New graduate LPNs: any luck finding jobs.


I am applying to the LPN program for Spring 2010. I was originally in the RN program, however failed my summer class by one point. :banghead:

Anyway. I was wondering has any of the new LPN graduates found full time jobs? There are always job postings for RN openings, but never an LPN. Unless it's a nursing home or an agency.

Am I just wasting my time? Should I just work for a year and reapply to the RN program for next summer and possibly graduate Spring 2011? Or should I stay on course and graduate as a LPN Summer 2010?


3 Posts

I just graduated in June 2009 and received my license as an LPN. I have applied for several LPN positions in hospitals and no luck. I have received feedback that I do not have 1-2 years experience and a more experienced LPN was selected for most positions. Or, I do not hear anything at all. I prefer not work in a nursing home or doctor office, so I have not applied for any of those positions. I am preparing to bridge to RN next year. I will keep on applying until I find an LPN position.....

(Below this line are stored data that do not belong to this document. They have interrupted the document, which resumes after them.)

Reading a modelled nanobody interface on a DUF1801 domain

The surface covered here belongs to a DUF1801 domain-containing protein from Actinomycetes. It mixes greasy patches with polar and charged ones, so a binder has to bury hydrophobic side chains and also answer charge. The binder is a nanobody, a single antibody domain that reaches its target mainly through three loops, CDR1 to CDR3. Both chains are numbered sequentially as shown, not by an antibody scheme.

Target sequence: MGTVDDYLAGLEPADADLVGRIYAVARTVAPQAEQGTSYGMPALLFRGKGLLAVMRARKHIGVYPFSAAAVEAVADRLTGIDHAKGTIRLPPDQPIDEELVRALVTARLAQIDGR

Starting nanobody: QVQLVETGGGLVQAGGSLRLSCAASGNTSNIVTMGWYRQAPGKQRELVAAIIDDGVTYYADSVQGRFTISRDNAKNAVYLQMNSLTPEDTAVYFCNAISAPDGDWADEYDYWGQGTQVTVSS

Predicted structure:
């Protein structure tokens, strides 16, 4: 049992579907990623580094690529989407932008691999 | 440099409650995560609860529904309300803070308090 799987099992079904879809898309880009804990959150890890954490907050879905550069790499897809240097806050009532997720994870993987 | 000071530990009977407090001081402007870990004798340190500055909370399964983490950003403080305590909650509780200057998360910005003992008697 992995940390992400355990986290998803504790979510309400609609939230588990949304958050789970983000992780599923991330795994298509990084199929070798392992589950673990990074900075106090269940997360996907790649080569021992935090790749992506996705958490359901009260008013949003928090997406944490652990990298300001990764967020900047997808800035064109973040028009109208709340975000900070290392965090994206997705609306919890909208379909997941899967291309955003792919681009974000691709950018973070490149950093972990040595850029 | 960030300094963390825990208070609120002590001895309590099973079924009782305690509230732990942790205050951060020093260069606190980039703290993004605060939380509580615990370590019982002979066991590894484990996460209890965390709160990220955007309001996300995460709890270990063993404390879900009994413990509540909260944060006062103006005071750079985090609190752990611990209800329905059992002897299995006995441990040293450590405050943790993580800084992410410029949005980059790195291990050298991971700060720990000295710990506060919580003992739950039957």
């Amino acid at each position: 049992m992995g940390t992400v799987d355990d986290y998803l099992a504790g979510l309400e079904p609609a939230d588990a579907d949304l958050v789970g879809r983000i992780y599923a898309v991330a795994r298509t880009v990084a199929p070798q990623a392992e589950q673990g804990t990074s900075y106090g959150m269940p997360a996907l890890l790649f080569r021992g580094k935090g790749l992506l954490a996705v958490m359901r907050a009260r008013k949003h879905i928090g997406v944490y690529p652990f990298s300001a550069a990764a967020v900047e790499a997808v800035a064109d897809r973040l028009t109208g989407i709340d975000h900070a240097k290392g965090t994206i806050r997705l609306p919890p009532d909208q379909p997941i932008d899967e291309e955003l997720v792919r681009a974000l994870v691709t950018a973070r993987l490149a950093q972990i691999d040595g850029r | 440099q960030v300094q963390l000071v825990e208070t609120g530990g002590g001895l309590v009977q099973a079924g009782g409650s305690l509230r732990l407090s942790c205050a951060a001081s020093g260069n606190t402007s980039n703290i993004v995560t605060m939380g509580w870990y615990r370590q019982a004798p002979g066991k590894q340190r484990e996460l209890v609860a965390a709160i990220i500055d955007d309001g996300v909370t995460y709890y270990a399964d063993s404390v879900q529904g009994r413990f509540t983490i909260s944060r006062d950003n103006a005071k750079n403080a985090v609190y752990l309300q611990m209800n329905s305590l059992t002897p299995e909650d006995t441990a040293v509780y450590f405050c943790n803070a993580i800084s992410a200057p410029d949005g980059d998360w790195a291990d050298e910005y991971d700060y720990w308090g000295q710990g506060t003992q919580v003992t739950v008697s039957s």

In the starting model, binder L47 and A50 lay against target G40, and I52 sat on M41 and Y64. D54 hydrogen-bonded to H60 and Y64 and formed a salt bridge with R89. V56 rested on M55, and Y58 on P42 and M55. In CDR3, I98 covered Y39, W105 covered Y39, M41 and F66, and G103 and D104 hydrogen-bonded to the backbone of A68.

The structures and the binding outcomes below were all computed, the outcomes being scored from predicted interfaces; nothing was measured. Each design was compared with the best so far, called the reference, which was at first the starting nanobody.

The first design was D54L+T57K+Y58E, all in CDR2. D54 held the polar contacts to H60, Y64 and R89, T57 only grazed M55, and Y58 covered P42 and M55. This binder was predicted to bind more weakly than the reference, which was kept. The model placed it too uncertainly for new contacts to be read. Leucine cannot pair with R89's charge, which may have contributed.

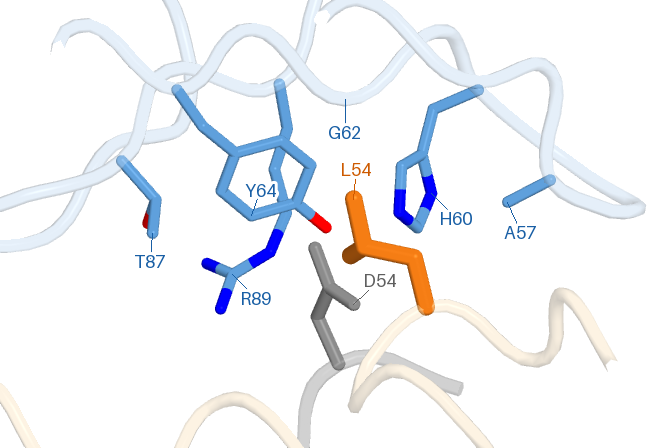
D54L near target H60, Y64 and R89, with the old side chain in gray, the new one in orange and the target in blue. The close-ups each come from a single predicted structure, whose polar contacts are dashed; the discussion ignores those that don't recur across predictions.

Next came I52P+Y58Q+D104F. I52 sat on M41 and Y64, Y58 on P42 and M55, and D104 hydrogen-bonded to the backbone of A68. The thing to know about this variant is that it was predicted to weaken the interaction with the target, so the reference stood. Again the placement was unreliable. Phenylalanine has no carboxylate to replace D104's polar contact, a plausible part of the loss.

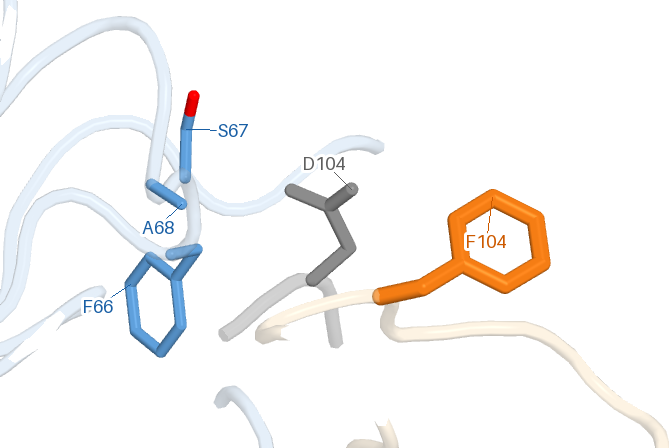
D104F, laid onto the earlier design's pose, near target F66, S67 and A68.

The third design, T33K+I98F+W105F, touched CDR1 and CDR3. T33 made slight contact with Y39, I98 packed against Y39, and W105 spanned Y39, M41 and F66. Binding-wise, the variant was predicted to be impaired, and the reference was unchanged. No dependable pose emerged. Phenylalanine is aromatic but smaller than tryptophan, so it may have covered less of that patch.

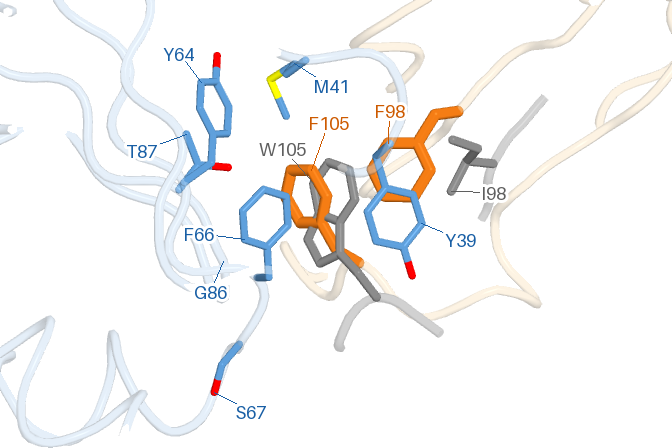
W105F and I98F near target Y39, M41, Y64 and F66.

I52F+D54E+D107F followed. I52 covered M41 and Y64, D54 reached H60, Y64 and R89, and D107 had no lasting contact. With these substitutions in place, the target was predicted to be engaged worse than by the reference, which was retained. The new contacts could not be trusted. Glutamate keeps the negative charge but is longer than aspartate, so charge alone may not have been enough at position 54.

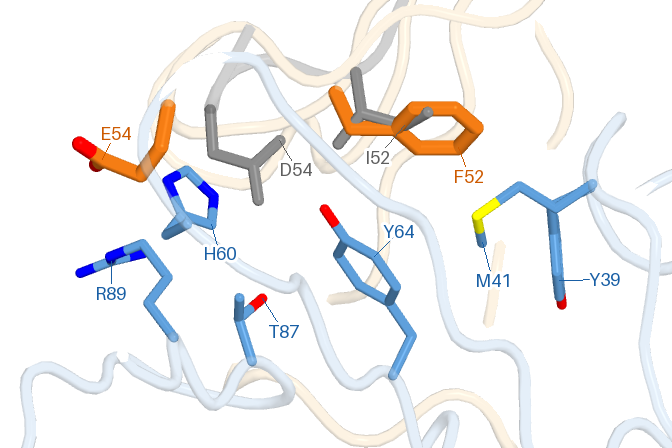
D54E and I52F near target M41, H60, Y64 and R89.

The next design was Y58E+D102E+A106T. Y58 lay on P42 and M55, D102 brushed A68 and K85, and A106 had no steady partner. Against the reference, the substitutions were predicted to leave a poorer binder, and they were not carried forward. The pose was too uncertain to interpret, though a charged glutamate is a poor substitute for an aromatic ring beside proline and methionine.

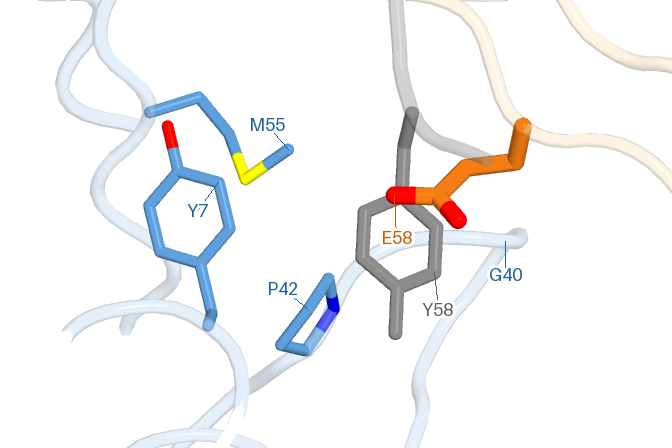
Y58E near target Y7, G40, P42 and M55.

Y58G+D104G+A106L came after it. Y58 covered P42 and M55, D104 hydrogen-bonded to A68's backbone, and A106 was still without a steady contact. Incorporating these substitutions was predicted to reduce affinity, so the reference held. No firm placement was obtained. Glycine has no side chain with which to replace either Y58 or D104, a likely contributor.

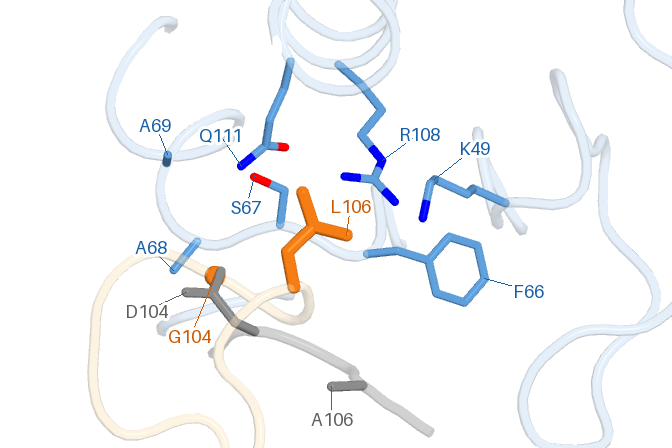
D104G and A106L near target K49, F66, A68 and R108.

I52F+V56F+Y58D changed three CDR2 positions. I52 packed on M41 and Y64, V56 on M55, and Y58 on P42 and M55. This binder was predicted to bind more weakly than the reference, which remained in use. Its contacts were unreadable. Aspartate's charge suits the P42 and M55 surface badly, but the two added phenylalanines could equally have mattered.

To answer your question about whether you would waste your time with the PN program - not in my opinion. You can still bridge to RN later and at least get started on your nursing classes now instead of waiting until the next RN program. I chose to go with my LPN first due to the timing of when the classes started and the fact they were evening/weekend classes.

Good luck!


621 Posts

new rn grads r having difficulties finding jobs (there's post and articles about it at this site) despite job postings, the economy is tough. most job postings r for nurses with experience, the demand for new nurses is very low right now.


27 Posts

Yeah, I think it's a lot to do with the economy and everyone is having a hard time finding jobs. There are a lot of opportunities for LPNs in home health and LTC, and you could do that for a year and have enough experience to get a job at a hospital. The way I saw it, I wanted to get my foot in the door and make sure it was for me, and then I could get a chance to get some experience before moving on. If you think its worth it to wait for the RN program, then go for it, but if there's a chance you wouldn't get a spot again, then I would go for the LPN.


26 Posts

I graduated in March 2009 and still have had no luck in finding a job. I've applied everywhere and no luck. Feel like I wasted a year of my life. Shouldve gone to RN school


275 Posts

Specializes in LTC, Home Health. Has 7 years experience.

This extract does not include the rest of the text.